Republican state lawmakers are about to lose their veto-proof majority. House Minority Leader Darren Jackson says that he’s optimistic that come January there will be more bipartisanship with Democrats now having some leverage.
Darren Jackson: Of course, you never know going into the session whether or not people will be willing to take advantage of those opportunities. But with divided government people expect you to talk to each other and work across party lines. And, now, with the governor's veto being able to be sustained, it's going to be required at least on bills that the governor's willing to veto. So I expect we will see a lot more cooperation at least on budget bills, economic development bills, and bills of that nature between the parties.
Marshall Terry: What makes you so optimistic? Have you heard from Republican lawmakers since the election about that?
Jackson: I've read some things that Republicans have said in the paper that the governor is going to have to work with them and meet them halfway. I think we will find out a good indication of what next session may look like when we come back in for the short session. In December of 2016 when we had a special session called to basically take a lot of then Governor-elect Cooper's gubernatorial powers, I think that set a tone for the following session that wasn't very good and didn't really encourage a lot of cooperation. So if Republicans come in and we just work on the constitutional amendments and things that we need to do and get out of here, I think that'll set a good tone. On the other hand, if they come in and try to do a lot of things that probably they shouldn't do one last time where they have a supermajority, then I think that'll set a totally different tone going into January.

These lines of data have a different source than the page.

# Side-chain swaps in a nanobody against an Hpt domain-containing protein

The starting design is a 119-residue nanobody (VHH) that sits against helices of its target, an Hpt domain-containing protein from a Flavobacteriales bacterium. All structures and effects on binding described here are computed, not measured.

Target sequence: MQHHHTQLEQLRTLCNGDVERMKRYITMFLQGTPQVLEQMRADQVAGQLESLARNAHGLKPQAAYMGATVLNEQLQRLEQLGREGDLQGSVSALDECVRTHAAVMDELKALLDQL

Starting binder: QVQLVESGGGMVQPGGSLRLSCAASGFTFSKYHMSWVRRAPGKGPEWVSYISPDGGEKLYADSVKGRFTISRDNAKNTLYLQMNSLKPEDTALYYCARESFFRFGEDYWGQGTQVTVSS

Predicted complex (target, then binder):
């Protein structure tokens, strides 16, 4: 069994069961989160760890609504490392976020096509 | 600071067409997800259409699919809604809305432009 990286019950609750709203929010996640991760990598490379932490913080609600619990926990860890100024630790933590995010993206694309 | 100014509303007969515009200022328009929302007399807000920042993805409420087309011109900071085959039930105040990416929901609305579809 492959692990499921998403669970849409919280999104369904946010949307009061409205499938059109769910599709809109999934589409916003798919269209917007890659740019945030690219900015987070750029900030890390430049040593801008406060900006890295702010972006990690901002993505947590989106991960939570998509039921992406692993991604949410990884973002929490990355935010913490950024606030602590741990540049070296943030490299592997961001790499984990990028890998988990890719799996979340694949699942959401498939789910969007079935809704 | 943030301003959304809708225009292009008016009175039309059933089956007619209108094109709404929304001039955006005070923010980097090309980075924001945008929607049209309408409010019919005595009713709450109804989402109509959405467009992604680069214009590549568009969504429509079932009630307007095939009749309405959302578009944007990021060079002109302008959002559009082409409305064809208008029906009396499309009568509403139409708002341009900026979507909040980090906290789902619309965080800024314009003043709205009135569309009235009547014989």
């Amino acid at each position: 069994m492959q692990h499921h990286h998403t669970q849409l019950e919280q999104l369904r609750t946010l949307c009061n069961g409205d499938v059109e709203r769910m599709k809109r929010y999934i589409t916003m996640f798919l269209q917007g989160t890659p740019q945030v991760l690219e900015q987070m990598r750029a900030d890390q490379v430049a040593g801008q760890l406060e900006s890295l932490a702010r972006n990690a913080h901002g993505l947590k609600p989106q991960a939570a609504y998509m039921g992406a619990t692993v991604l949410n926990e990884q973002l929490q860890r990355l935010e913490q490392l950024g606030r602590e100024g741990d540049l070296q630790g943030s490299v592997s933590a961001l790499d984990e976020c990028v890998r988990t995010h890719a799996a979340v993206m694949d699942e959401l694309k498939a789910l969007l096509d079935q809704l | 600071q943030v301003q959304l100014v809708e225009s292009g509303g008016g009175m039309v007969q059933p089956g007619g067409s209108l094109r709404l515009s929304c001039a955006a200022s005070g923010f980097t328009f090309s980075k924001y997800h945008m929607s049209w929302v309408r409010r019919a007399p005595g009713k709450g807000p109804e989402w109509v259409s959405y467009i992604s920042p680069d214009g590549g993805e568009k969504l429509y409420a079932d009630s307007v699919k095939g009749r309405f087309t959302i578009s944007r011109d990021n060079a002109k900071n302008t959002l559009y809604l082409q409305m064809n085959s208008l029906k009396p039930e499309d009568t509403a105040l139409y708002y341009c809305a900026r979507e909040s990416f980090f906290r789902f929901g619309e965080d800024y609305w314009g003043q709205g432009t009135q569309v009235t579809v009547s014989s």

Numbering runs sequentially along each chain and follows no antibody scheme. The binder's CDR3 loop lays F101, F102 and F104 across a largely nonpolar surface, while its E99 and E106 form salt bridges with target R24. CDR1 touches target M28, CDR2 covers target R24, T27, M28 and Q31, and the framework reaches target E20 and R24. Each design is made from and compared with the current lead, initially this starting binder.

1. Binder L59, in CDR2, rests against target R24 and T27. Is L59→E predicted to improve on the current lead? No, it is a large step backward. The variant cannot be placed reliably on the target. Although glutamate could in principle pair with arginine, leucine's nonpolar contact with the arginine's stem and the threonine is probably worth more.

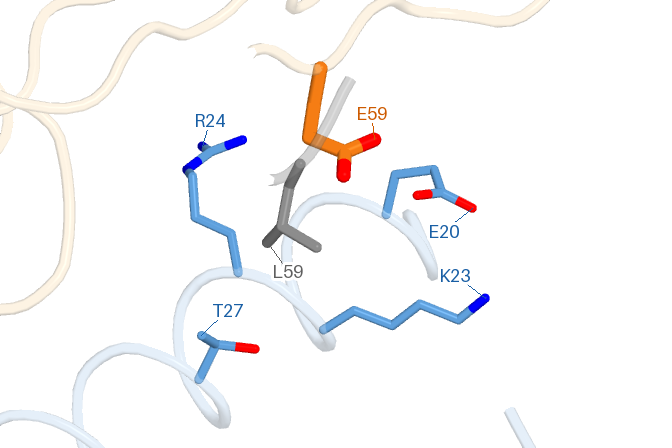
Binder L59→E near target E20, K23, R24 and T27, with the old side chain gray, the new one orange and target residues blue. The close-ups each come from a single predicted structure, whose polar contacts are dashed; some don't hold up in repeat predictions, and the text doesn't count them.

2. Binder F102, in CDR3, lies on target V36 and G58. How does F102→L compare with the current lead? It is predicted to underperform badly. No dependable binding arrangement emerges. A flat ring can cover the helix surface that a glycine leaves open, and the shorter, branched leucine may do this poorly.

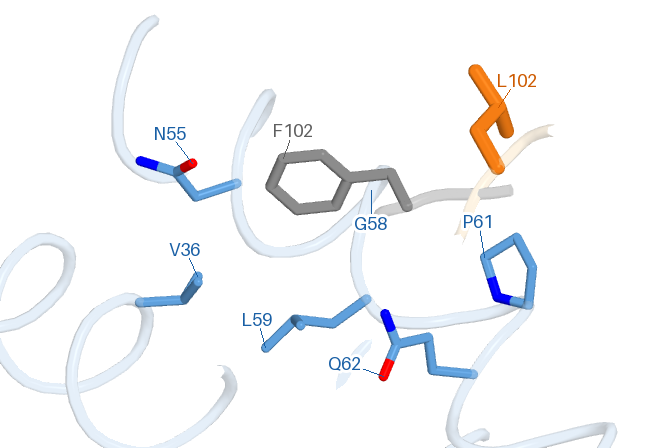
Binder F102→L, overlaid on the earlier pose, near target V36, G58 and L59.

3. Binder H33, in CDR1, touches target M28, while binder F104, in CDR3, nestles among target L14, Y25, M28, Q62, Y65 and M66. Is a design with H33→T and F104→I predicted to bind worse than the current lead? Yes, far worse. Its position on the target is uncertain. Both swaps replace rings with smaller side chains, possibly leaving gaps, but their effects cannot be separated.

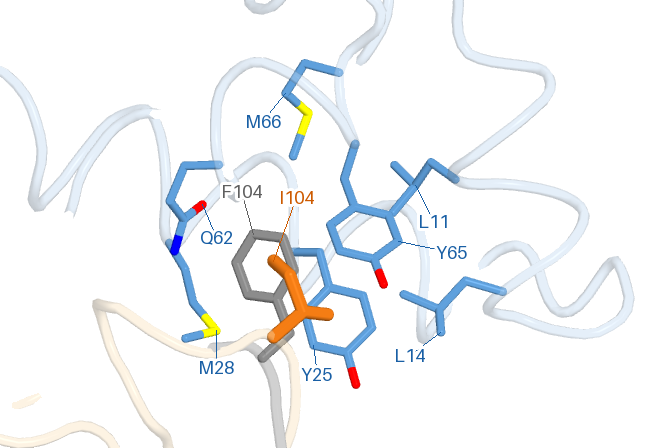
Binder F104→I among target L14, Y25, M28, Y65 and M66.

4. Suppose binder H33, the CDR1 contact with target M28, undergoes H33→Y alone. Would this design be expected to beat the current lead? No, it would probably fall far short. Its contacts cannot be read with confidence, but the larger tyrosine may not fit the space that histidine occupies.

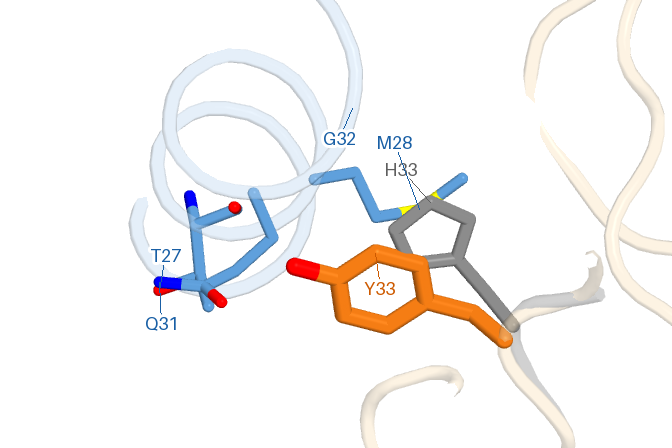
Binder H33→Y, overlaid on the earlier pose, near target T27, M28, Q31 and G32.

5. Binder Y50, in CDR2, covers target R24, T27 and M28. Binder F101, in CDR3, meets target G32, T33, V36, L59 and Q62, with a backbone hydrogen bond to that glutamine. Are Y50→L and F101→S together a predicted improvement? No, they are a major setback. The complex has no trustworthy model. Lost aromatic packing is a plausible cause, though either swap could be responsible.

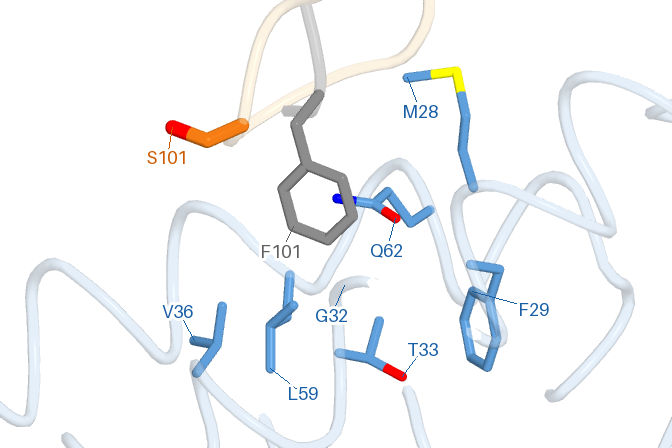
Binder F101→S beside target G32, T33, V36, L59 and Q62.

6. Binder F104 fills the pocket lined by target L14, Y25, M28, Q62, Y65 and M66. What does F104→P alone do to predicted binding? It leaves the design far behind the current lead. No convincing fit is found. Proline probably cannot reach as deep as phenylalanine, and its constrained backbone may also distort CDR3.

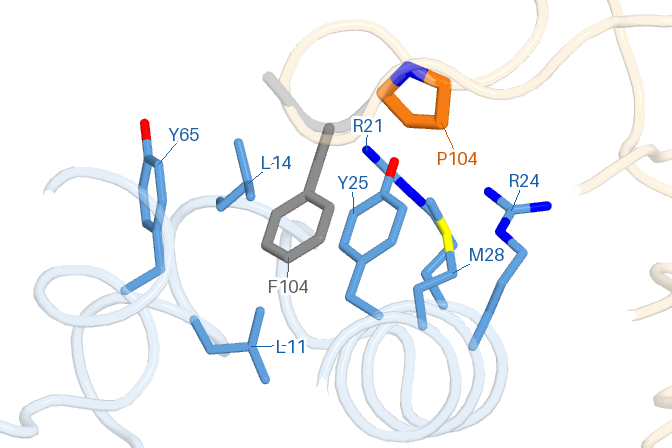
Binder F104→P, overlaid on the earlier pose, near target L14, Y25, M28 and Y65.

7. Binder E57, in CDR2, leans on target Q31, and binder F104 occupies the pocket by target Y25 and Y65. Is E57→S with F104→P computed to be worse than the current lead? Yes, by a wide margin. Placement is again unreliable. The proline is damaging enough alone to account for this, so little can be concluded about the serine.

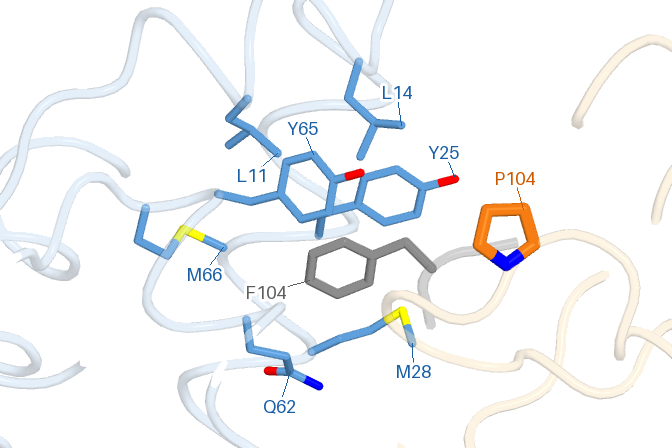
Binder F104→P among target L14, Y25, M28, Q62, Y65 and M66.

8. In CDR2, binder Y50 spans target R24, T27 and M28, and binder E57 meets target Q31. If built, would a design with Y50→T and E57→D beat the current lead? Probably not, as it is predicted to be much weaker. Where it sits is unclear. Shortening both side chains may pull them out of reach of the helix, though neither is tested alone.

Terry: Democrats have more bargaining power. You're optimistic about more bipartisanship. What issues will you be bringing up next session then amid all that?
The campaign has been very clear. We've been focused on two things. It's education funding, which includes teacher pay, but includes a lot of other things – textbooks. There are school systems in this state who can't afford to build new schools. There are a lot of us that thought instead of having six constitutional amendments on the ballot that we might have should have had a school bond, a statewide education bond on the ballot. And so I anticipate there will be a lot of discussions about that. The second thing is we very clearly talked about on the campaign trail was the expansion of Medicaid. And that is something that now I think we're up to 34, 35 states just this past election. We saw three red states approve Medicaid expansion. And I think that's something we'll be pushing very hard for in the Democratic caucus.

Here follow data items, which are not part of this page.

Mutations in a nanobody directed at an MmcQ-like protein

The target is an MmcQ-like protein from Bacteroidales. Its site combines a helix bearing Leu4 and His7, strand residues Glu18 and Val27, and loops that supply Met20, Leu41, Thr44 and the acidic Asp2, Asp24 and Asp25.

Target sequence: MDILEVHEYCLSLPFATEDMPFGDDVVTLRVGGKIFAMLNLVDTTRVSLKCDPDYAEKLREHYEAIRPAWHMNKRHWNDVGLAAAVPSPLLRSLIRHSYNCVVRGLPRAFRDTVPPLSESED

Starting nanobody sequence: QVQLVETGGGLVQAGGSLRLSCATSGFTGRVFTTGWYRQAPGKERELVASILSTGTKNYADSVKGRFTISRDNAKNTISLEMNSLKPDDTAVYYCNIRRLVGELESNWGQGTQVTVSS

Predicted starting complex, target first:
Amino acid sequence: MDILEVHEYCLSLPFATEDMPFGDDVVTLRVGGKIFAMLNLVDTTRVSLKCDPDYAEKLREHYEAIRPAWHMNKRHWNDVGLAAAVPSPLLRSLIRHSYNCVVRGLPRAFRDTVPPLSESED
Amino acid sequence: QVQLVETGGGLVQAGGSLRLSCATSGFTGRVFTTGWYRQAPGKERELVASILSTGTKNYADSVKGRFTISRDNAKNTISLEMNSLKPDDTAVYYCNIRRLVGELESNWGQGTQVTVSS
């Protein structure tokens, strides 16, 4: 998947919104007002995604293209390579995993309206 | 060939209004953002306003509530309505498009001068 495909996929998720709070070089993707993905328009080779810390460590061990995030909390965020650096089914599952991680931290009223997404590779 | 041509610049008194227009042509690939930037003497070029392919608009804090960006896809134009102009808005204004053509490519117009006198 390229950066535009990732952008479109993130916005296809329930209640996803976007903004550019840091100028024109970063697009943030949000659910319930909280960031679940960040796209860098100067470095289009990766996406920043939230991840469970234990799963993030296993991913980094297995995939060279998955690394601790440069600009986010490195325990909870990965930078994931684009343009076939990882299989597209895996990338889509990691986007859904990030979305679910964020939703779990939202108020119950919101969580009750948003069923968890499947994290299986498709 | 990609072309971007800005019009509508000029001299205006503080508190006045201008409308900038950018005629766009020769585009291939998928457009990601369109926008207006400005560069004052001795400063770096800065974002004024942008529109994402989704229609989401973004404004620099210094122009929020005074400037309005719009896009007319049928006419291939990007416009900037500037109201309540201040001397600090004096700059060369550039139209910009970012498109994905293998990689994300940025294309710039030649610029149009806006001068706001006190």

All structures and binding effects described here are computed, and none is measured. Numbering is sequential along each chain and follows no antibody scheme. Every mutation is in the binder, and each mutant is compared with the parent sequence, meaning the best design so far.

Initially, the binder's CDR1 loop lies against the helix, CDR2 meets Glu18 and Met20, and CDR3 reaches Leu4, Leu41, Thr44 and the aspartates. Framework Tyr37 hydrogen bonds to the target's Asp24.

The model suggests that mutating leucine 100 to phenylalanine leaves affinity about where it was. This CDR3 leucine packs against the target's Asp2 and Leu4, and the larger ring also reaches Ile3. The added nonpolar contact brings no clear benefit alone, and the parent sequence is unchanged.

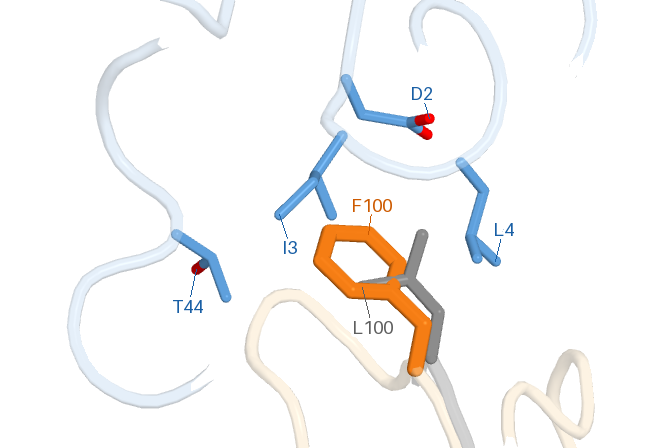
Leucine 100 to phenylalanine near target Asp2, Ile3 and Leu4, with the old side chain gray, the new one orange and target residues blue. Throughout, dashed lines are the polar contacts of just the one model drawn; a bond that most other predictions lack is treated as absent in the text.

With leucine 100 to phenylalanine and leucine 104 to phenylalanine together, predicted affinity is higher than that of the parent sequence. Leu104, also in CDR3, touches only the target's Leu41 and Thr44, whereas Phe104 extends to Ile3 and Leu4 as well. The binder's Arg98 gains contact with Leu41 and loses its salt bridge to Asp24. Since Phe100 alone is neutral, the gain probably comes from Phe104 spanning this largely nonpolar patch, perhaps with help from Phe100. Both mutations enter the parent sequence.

Terry: Going back to education for one quick second do you see foresee any plan for any work to be done on school safety in the new session?
Jackson: Oh yes, yes. I think that was something that the governor pushed forward. But the House seem interested, but the Senate never really engaged in. There's been a house safety committee that's continued to meet through the interim. I think you will see that. But a lot of that goes back to funding and you got to have the funding to do that. And I think the governor laid out a wish list so to speak on school safety funding. And I think now he'll be in a stronger position to push for that and see that included in the next budget.

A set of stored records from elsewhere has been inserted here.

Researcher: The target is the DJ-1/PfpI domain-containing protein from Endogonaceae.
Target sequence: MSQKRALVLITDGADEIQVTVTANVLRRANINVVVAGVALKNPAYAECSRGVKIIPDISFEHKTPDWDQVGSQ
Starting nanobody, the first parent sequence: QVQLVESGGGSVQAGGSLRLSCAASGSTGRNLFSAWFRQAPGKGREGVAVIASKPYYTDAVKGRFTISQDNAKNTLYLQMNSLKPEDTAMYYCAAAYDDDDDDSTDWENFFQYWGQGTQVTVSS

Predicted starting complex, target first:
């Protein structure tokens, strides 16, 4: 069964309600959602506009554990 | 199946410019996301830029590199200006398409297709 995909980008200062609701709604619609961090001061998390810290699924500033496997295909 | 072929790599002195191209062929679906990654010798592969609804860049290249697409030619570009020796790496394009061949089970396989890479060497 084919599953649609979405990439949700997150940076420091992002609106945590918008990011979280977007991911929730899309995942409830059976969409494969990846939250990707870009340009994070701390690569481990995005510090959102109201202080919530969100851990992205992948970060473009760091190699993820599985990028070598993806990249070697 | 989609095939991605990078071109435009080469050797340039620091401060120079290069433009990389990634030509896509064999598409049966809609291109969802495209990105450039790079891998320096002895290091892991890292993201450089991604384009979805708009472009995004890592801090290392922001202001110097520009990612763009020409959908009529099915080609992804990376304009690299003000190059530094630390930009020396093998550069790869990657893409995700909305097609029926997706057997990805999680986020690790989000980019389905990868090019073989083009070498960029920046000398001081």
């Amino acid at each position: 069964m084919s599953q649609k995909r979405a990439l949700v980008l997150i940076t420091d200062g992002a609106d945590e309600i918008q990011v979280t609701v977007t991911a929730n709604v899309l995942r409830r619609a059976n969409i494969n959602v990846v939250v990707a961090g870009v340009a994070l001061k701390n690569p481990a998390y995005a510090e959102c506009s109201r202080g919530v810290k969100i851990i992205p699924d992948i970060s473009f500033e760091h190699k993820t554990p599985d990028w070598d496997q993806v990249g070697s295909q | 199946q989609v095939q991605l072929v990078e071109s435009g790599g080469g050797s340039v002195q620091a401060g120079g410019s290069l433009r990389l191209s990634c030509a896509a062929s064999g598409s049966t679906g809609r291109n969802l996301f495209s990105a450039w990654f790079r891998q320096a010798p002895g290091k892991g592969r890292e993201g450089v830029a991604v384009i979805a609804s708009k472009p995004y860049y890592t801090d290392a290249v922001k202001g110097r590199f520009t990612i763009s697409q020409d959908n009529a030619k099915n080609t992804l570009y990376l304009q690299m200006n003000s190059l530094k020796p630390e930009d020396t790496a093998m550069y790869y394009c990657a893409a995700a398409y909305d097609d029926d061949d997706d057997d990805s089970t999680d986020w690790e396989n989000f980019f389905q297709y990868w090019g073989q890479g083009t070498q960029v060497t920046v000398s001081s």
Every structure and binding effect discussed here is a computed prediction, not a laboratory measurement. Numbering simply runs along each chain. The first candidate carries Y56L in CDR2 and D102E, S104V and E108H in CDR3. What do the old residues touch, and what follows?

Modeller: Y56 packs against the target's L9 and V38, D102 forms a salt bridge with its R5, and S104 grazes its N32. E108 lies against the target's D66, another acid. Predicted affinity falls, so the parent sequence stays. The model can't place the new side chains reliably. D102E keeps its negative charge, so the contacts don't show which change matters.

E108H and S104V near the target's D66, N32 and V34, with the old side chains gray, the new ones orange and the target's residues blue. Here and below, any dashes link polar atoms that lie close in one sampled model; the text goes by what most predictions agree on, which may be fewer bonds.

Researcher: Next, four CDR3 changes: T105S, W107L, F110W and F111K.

Terry: Republicans are going to need Democratic votes in overturning any veto from the governor for the next two years. Do you foresee that happening on any specific issue?
Jackson: It's hard to know without the issue coming forward and knowing exactly what it is. I mean there's always issues where the governor disagrees with the general assembly, but, in general, I think the Democrats plan to stick together and realize that the only way we have any ability to force compromise or force people to talk to us is for us to stick together and that includes not only sticking together with your fellow members, but also sticking together with the governor.